‘Merry Wives’ delights audience with holiday show
There is an old adage that states “Hell hath no fury like a women scorned.” However, as the Grassroots Shakespeare Company’s latest production illustrates, hell hath no fury like two clever women scorned. In its latest production over the holiday break, GSC performed “Merry Wives of Windsor,” a story of what happens when husbands falsely accuse their wives of infidelity and a pompous oaf believes he can seduce any woman with the same letter.
As with all GSC plays, “Merry Wives” was produced and performed in the traditional manner akin to Shakespeare’s time. This means the cast only had about 8 days to rehearse, there was no director, no costume manager, no set designer and everything had to be provided by the cast. Often cast members played more than one role. Though the GSC is a bit more progressive by allowing women into their cast, the assigned roles don’t necessarily stick to gender lines. Levi Brown, a tall built man with a red beard, played not only Master Page but also Mistress Quickly, donning a short brown wig and a purple dress.

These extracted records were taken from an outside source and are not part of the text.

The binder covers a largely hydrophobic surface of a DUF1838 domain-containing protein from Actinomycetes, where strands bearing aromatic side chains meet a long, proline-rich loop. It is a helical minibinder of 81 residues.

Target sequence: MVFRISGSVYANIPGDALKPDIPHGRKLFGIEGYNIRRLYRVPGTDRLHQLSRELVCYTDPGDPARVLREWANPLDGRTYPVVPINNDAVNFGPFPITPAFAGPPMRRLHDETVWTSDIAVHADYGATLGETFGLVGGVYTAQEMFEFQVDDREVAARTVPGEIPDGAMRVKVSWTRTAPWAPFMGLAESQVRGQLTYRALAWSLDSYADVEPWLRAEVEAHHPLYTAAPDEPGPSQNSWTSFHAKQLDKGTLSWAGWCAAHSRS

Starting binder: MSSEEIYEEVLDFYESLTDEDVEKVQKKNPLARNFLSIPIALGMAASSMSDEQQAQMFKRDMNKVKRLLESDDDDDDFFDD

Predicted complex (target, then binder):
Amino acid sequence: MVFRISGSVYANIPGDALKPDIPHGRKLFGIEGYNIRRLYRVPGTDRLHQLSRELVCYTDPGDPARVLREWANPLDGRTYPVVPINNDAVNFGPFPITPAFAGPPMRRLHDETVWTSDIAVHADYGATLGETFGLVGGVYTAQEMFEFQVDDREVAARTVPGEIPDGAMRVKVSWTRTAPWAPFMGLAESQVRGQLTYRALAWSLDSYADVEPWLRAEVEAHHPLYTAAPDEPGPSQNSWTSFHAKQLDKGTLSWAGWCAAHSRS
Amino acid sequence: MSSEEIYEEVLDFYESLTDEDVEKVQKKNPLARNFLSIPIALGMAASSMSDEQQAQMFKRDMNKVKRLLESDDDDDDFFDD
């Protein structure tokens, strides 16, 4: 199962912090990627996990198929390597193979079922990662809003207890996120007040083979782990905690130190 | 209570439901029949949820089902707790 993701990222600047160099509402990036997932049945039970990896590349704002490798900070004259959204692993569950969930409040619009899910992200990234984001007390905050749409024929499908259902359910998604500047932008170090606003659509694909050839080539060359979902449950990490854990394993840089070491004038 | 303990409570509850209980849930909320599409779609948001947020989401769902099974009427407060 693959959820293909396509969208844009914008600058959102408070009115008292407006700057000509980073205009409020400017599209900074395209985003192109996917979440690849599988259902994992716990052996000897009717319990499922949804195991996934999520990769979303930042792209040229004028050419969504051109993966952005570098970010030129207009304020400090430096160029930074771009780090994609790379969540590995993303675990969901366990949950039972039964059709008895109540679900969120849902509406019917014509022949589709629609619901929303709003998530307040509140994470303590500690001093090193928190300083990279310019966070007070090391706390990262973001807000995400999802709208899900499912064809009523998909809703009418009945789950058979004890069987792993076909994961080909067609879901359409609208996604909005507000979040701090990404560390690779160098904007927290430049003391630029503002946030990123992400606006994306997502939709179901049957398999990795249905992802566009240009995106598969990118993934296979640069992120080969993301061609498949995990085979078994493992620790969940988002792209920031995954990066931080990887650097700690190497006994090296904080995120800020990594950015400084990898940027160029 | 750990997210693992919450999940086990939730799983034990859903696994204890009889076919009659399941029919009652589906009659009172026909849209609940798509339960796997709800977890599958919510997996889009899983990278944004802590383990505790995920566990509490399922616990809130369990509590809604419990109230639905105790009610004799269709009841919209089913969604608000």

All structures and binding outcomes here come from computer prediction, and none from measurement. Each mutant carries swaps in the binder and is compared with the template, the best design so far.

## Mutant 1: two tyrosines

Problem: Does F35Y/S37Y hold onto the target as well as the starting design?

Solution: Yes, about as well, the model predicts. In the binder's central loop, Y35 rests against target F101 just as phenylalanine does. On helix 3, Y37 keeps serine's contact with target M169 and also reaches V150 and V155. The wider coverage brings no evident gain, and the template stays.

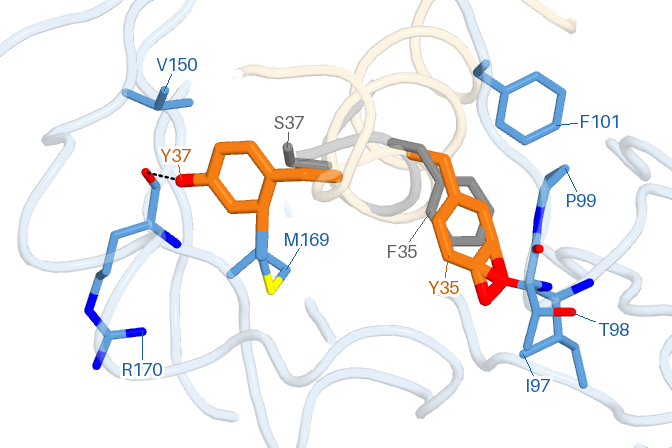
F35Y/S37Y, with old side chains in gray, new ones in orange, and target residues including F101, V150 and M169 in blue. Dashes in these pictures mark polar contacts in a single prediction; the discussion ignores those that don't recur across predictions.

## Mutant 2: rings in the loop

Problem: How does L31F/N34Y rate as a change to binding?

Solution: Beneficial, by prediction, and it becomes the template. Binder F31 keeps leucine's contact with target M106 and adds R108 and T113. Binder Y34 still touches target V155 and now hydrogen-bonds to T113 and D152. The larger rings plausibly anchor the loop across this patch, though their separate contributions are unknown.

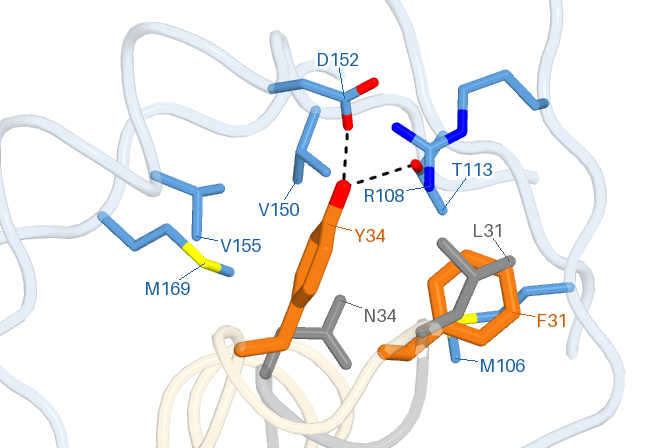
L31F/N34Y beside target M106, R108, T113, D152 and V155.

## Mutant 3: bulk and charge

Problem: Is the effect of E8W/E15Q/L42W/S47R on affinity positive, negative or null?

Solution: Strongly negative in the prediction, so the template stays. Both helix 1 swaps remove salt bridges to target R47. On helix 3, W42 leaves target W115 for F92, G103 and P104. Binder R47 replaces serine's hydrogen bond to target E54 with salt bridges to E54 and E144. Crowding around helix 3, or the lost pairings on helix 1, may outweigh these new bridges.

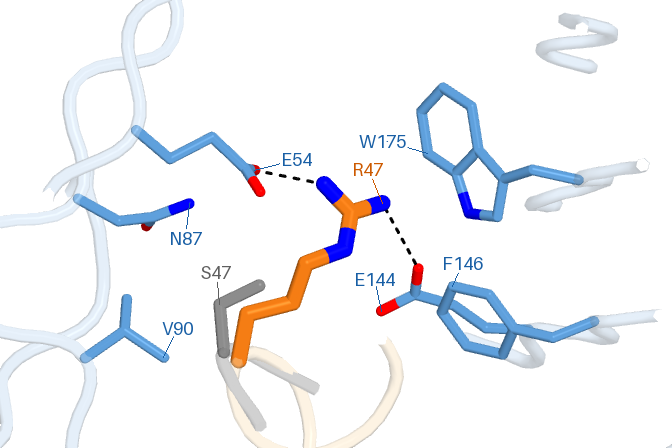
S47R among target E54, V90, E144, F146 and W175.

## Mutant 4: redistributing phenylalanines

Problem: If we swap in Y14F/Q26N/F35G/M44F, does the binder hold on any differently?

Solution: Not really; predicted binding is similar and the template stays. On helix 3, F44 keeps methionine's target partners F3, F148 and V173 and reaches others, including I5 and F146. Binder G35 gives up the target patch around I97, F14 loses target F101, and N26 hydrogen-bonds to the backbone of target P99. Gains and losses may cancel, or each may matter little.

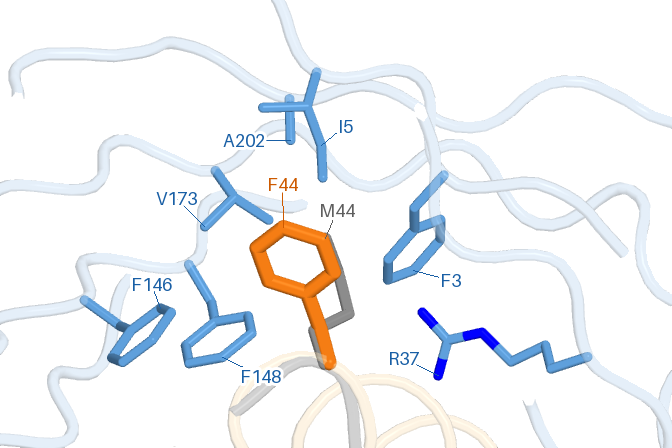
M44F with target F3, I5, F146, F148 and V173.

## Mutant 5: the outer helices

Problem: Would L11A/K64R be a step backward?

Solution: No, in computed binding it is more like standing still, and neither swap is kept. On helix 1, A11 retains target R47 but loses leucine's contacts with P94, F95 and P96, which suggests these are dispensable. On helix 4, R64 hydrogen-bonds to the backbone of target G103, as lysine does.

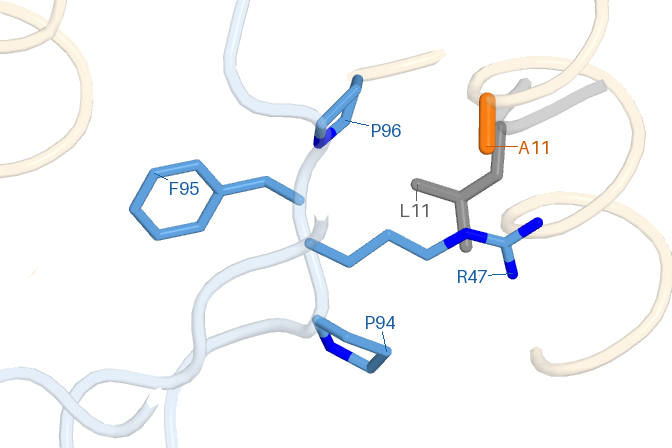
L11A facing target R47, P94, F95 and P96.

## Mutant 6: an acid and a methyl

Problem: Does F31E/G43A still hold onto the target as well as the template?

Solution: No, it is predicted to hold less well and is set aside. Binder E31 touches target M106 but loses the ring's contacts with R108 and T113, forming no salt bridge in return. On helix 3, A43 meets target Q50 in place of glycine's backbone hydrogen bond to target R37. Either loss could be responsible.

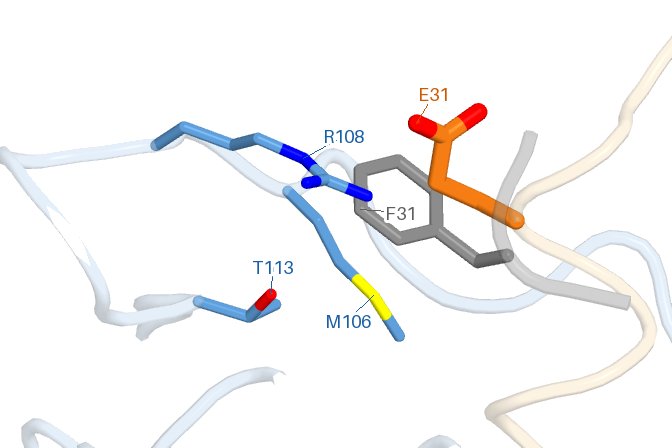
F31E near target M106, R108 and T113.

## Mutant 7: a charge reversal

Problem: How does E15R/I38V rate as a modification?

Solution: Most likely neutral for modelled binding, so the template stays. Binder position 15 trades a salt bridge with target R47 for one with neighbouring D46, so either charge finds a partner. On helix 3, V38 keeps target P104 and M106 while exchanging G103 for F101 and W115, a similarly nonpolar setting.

What set this production apart to ones in the past was the amount of physical humor the cast endured. While previous productions such as Macbeth have played special attention on the language of the play, this production often gained laughs by timed stunts accompanied by sound effects provided by the show musicians. While not all of the stunts worked out precisely as timed, they still entertained the audience.
If a best actor and best actress were to be chosen for the production, it would hands down be given to Greg Larsen for his role of the French Dr. Caius and Caitlin Webb for her role as Mistress Ford. What made Larsen’s performance so entertaining was his dedication to his atrocious French accent. The role of Dr. Caius is suppose to be hard to understand and the source of ridicule. Larsen played the role perfectly with precise timing and enough of a garbled accent that he was not only hilarious but also could be understood. When he found the character of Simple, played by William Kalmar hiding in his closet, Mistress Quickly explained Simple was an honest young man. Larsen immediately exclaimed, “What shall de honest man do in my closet? Dere is no honest man dat shall come in my closet!” Larsen delivered the line with a more understandable version of his accent, having the audience rolling with laughter in the process.
As for Caitlin Webb, her true comedic chops shined when pretending to be distraught in order to trick Falstaff, played by Daniel Anderson. Webb seemed to channel an overdramatic Gloria Swanson from the late actress’s portrayal of Norma Desmond in “Sunset Boulevard.” Everything Webb did, from her stylized voice to her angled hands and arms to her apparent “crazy eyes” was done, again, with precision and control, never going so over the top as to delve into the realm of the ridiculous. Rather, she allowed the audience to get what she was doing and how she was doing it, letting them enjoy her performance without worrying about being weirded out.
But perhaps the most special aspect of the entire production was in the camaraderie of the cast. While the audience did get to enjoy a wonderful production, they also got to enjoy an bonus sense of friendship and love among the cast. Not only were they all actors presenting their craft but also gave off the aura of being a bunch of old friends goofing off and enjoying one another’s company. The feeling is hard to explain but undeniable when watching a production. These actors not only love their craft but love each other and love performing together. Experiencing this feeling in person is well worth going to any GSC production.